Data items
#####
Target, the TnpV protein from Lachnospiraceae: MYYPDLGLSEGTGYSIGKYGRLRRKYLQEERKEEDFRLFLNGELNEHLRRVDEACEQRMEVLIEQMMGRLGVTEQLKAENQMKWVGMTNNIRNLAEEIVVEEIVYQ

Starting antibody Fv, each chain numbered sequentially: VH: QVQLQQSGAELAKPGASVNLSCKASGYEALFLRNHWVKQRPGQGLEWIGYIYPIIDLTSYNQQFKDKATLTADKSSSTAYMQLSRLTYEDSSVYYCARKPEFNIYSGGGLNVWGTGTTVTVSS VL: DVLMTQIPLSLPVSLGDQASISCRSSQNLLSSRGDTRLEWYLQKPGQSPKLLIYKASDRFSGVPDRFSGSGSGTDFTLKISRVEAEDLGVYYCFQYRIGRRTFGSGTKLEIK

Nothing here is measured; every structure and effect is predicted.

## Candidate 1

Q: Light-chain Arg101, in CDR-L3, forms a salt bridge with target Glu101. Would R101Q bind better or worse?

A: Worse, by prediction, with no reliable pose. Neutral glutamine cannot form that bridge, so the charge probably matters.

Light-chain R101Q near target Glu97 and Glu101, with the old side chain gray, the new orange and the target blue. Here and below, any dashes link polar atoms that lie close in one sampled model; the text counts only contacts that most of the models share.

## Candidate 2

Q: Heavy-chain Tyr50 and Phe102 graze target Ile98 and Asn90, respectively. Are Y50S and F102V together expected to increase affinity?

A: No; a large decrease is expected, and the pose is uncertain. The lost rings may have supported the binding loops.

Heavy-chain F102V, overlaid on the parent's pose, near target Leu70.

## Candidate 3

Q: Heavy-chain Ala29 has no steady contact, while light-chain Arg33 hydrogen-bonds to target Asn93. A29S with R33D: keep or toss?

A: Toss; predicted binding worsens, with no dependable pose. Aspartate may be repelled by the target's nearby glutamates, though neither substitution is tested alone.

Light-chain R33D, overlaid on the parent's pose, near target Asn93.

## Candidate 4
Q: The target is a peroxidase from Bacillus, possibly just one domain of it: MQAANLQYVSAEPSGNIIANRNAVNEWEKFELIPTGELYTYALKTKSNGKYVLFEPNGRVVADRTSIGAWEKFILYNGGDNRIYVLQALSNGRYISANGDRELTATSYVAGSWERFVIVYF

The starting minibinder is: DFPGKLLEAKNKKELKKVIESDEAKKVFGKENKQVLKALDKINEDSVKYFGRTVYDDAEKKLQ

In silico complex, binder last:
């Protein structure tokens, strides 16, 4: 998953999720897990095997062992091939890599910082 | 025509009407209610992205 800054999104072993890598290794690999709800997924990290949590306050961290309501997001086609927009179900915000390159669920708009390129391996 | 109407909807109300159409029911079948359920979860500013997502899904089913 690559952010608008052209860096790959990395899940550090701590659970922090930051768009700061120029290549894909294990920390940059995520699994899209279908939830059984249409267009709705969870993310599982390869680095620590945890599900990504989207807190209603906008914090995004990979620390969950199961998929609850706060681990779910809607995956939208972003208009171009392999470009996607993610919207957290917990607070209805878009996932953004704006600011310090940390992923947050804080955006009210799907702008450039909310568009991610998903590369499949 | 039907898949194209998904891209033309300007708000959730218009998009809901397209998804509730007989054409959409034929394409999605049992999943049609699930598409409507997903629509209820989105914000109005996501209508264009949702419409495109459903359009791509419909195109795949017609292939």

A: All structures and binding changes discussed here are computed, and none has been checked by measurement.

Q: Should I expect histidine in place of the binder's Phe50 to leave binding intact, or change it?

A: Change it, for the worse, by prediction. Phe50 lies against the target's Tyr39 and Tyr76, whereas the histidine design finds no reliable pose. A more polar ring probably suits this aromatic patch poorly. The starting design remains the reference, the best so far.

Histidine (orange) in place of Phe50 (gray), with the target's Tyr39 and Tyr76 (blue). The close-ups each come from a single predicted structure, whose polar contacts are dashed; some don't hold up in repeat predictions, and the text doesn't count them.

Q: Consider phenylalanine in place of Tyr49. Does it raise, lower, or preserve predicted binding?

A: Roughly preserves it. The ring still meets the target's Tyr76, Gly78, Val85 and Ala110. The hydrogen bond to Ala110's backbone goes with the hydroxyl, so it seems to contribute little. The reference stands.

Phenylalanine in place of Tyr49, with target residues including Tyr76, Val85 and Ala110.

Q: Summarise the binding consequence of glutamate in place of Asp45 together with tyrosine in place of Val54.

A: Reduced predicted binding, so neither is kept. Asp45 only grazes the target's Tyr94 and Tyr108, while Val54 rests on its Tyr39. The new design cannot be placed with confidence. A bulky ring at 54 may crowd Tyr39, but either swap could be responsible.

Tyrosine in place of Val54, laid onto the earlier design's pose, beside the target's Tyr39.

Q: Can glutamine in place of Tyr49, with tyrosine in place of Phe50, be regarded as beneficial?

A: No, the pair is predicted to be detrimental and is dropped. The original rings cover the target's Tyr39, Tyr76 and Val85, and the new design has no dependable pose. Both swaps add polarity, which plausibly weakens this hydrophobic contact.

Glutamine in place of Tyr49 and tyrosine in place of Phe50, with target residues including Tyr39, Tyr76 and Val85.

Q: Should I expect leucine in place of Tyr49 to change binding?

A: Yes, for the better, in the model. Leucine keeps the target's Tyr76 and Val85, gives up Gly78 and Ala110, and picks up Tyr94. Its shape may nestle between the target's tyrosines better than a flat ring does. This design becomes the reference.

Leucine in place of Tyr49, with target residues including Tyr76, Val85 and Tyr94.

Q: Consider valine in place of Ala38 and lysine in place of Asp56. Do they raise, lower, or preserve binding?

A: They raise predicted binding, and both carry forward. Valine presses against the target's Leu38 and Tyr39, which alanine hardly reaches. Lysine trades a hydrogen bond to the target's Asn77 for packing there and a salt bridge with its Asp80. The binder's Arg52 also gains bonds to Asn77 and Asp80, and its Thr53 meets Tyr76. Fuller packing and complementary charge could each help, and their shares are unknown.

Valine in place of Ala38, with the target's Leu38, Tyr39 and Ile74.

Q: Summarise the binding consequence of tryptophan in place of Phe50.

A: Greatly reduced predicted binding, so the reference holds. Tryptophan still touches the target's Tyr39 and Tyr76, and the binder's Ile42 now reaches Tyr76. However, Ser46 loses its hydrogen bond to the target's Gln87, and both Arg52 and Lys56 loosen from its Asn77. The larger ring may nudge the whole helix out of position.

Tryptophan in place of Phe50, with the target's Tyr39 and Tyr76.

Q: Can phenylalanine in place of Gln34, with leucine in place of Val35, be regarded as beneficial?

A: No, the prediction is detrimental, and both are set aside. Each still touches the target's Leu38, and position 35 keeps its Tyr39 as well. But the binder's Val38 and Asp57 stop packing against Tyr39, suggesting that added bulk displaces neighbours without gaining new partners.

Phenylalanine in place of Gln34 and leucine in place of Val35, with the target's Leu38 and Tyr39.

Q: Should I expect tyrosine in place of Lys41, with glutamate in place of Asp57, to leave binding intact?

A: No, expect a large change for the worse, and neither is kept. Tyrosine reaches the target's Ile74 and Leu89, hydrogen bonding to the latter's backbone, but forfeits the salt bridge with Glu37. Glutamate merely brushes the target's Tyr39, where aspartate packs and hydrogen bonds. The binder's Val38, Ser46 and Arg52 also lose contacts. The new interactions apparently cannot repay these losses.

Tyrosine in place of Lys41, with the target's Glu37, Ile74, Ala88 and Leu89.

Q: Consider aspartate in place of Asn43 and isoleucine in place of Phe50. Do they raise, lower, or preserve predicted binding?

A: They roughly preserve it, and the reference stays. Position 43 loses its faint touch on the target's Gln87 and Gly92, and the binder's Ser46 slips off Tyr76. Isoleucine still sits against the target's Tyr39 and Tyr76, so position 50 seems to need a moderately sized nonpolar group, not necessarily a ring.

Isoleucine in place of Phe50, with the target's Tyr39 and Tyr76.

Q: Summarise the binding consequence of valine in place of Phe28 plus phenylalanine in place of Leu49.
#####
* [WORK REQUIRED] All that is needed is how many lines of the data contain "blue", stated as a number.

* [ANSWER SPACE] 2